Estimation of Stroke Volume Variance from Arterial Blood Pressure: Using a 1-D Convolutional Neural Network

Abstract

Background: We aimed to create a novel model using a deep learning method to estimate stroke volume variation (SVV), a widely used predictor of fluid responsiveness, from arterial blood pressure waveform (ABPW). Methods: In total, 557 patients and 8,512,564 SVV datasets were collected and were divided into three groups: training, validation, and test. Data was composed of 10 s of ABPW and corresponding SVV data recorded every 2 s. We built a convolutional neural network (CNN) model to estimate SVV from the ABPW with pre-existing commercialized model (EV1000) as a reference. We applied pre-processing, multichannel, and dimension reduction to improve the CNN model with diversified inputs. Results: Our CNN model showed an acceptable performance with sample data (r = 0.91, MSE = 6.92).

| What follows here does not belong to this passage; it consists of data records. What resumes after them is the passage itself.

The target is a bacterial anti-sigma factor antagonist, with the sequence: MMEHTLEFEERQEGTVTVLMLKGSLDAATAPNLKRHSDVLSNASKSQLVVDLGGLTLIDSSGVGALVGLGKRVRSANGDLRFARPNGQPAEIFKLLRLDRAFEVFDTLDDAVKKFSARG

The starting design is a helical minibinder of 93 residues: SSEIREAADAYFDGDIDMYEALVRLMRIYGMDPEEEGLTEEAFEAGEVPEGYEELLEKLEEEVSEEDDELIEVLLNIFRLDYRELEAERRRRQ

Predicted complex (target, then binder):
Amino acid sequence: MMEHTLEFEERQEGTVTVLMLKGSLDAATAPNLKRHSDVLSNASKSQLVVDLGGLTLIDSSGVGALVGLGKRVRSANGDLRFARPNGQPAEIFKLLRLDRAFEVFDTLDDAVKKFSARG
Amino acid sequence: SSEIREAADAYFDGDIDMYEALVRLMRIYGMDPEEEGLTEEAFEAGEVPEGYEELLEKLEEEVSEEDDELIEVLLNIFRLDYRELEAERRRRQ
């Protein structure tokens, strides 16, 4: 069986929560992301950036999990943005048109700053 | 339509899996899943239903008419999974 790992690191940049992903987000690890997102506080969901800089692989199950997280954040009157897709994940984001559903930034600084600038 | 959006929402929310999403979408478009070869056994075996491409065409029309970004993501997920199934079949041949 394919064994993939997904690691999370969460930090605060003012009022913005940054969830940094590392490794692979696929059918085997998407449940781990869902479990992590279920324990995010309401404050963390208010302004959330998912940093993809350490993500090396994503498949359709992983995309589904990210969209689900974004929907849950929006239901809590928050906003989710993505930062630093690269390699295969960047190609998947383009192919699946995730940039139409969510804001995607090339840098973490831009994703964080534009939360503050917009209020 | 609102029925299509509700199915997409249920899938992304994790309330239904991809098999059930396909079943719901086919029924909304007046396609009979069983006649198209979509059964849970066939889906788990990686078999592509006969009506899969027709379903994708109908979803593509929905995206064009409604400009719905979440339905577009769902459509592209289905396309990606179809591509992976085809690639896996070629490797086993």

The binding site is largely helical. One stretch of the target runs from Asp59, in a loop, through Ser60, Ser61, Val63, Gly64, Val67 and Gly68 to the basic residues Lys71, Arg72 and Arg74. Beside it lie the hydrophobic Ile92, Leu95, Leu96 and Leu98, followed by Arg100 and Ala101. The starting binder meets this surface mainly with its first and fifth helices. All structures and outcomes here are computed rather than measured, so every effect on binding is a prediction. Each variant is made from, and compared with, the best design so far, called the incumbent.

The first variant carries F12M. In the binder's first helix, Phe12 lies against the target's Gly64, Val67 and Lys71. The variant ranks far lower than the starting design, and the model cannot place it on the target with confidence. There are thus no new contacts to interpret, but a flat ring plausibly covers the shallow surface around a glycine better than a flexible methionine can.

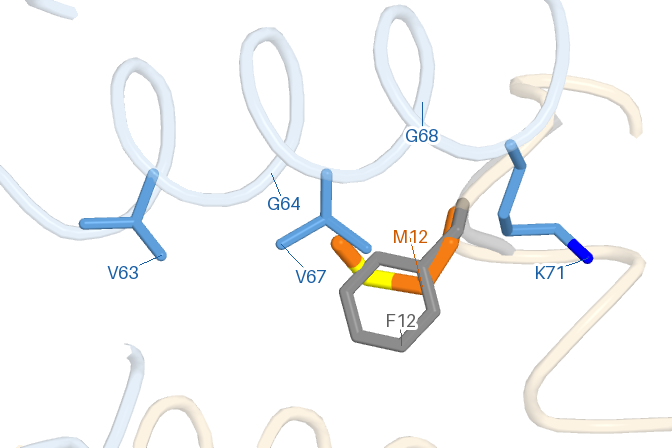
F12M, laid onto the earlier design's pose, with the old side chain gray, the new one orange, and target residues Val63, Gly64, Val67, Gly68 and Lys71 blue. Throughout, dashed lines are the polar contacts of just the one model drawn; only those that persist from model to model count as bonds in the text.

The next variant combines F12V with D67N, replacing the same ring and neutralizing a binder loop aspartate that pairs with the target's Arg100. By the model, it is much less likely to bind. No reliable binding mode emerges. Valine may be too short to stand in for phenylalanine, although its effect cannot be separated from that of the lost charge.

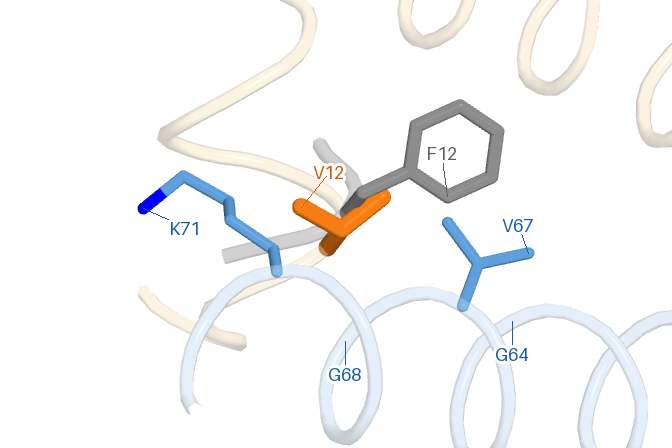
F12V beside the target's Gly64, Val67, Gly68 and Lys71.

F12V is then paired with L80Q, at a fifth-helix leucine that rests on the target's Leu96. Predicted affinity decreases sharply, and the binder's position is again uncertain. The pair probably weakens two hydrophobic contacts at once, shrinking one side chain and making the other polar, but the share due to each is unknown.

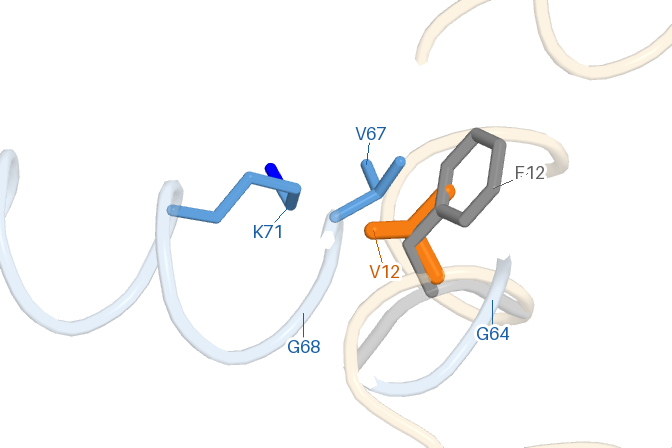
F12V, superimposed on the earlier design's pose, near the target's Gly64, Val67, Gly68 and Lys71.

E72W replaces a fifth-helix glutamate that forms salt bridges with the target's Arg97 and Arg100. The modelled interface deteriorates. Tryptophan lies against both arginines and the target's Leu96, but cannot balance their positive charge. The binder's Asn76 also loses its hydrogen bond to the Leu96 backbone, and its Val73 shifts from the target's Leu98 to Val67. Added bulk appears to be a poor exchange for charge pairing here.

Diversification of inputs, such as normalization, frequency, and slope of ABPW significantly improved the model correlation (r = 0.95), lowered mean squared error (MSE = 2.13), and resulted in a high concordance rate (96.26%) with the SVV from the commercialized model. Conclusions: We developed a new CNN deep-learning model to estimate SVV. Our CNN model seems to be a viable alternative when the necessary medical device is not available, thereby allowing a wider range of application and resulting in optimal patient management.